各ラッパーは世間が彼らに抱く視点を自分なりの言葉で固めていきます。SUGAは、BTSが世間のパンチングバッグになり、グループとは無関係なことまで責められるという見方を皮肉ります。また「In this place, everyone acts like / They're morally perfect and wise, what a joke.」と歌い、この場所では誰もが道徳的に完璧で賢いふりをしていると嘲るのです。RMは、彼らを憎む人々が本当の怒りというものを理解しているのかと問いかけ、その憤りの理由が無意味であることを示唆します。一方j-hopeはより告発的な視点を取り、世界が怒りに呑まれていると主張します。「Someone's spur of the moment becomes someone's forever / Someone's rage becomes someone's life」と歌うとき、彼は自分の怒りが無害だと考える人々に対する警告を発しています。

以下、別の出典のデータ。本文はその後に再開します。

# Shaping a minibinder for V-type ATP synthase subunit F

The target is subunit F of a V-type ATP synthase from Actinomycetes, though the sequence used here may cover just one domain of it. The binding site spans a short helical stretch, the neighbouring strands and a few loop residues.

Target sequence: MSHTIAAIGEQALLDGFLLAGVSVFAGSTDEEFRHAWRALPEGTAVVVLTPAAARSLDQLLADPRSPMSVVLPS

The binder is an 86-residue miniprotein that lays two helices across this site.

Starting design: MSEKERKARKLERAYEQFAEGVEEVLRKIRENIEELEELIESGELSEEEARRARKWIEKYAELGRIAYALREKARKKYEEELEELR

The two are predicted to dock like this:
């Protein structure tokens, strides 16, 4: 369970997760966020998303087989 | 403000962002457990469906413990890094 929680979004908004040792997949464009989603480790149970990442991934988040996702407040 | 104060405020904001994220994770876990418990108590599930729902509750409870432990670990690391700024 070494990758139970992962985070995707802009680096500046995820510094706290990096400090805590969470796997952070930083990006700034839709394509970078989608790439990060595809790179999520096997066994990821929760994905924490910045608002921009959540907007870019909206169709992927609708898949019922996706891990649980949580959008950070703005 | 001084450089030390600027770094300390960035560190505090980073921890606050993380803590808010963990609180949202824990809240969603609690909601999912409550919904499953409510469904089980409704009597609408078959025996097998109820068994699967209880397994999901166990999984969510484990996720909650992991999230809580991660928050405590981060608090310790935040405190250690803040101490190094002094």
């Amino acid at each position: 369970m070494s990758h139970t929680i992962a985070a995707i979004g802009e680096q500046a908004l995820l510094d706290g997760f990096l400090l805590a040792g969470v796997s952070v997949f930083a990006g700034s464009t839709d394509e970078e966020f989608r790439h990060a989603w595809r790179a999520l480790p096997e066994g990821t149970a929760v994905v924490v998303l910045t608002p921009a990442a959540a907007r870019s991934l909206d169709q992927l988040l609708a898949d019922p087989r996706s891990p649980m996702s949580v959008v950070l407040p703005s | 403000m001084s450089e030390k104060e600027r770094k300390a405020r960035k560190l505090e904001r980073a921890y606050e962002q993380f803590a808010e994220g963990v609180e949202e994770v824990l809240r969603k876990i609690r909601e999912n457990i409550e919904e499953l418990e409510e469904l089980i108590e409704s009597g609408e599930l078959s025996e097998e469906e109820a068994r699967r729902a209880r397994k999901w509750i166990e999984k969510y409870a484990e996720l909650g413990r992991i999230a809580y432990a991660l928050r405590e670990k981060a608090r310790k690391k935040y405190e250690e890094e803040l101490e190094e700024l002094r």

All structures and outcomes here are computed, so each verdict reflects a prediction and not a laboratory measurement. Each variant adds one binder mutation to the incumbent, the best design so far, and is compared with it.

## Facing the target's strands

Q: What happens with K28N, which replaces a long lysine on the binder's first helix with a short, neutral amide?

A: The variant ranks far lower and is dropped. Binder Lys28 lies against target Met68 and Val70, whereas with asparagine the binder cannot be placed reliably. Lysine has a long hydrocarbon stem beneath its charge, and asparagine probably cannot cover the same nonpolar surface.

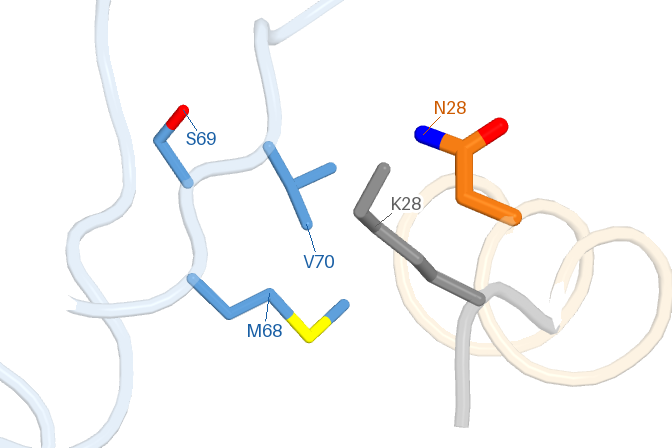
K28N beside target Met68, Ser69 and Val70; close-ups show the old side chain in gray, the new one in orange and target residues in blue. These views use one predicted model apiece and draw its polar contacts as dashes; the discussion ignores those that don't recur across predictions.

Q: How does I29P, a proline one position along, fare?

「00:00 (Zero O’Clock)」ではJin、V、Jimin、Jungkookが穏やかなトーンをもたらします。00:00が完全なリセットであるという考えがこの曲の原動力であり、どんな出来事や感情に支配された日でも、新しい日が来ればやり直しの機会があると優しくリスナーに語りかけます。何が起きても人生は前へ進み続けるのだというメッセージです。
また過去作への呼びかけとして「We are Bulletproof : The Eternal」が登場します。同名シリーズの最終章として、彼らは「ただの七人」であることの痛みが、世界中どこへ行っても何百万ものファンに囲まれる喜びによって打ち消され、拡張されると歌います。「Throw stones at me, we don't fear anymore / We are, we are, together, bulletproof」と歌うその姿は、グローバル市場へ踏み出し、世界各地の巨大な会場でパフォーマンスを行い、彼ら自身とARMYにとって意味のある音楽を作り続けてきた結果、孤独や絶望、憎しみから互いの愛で守られているという感覚を表しています。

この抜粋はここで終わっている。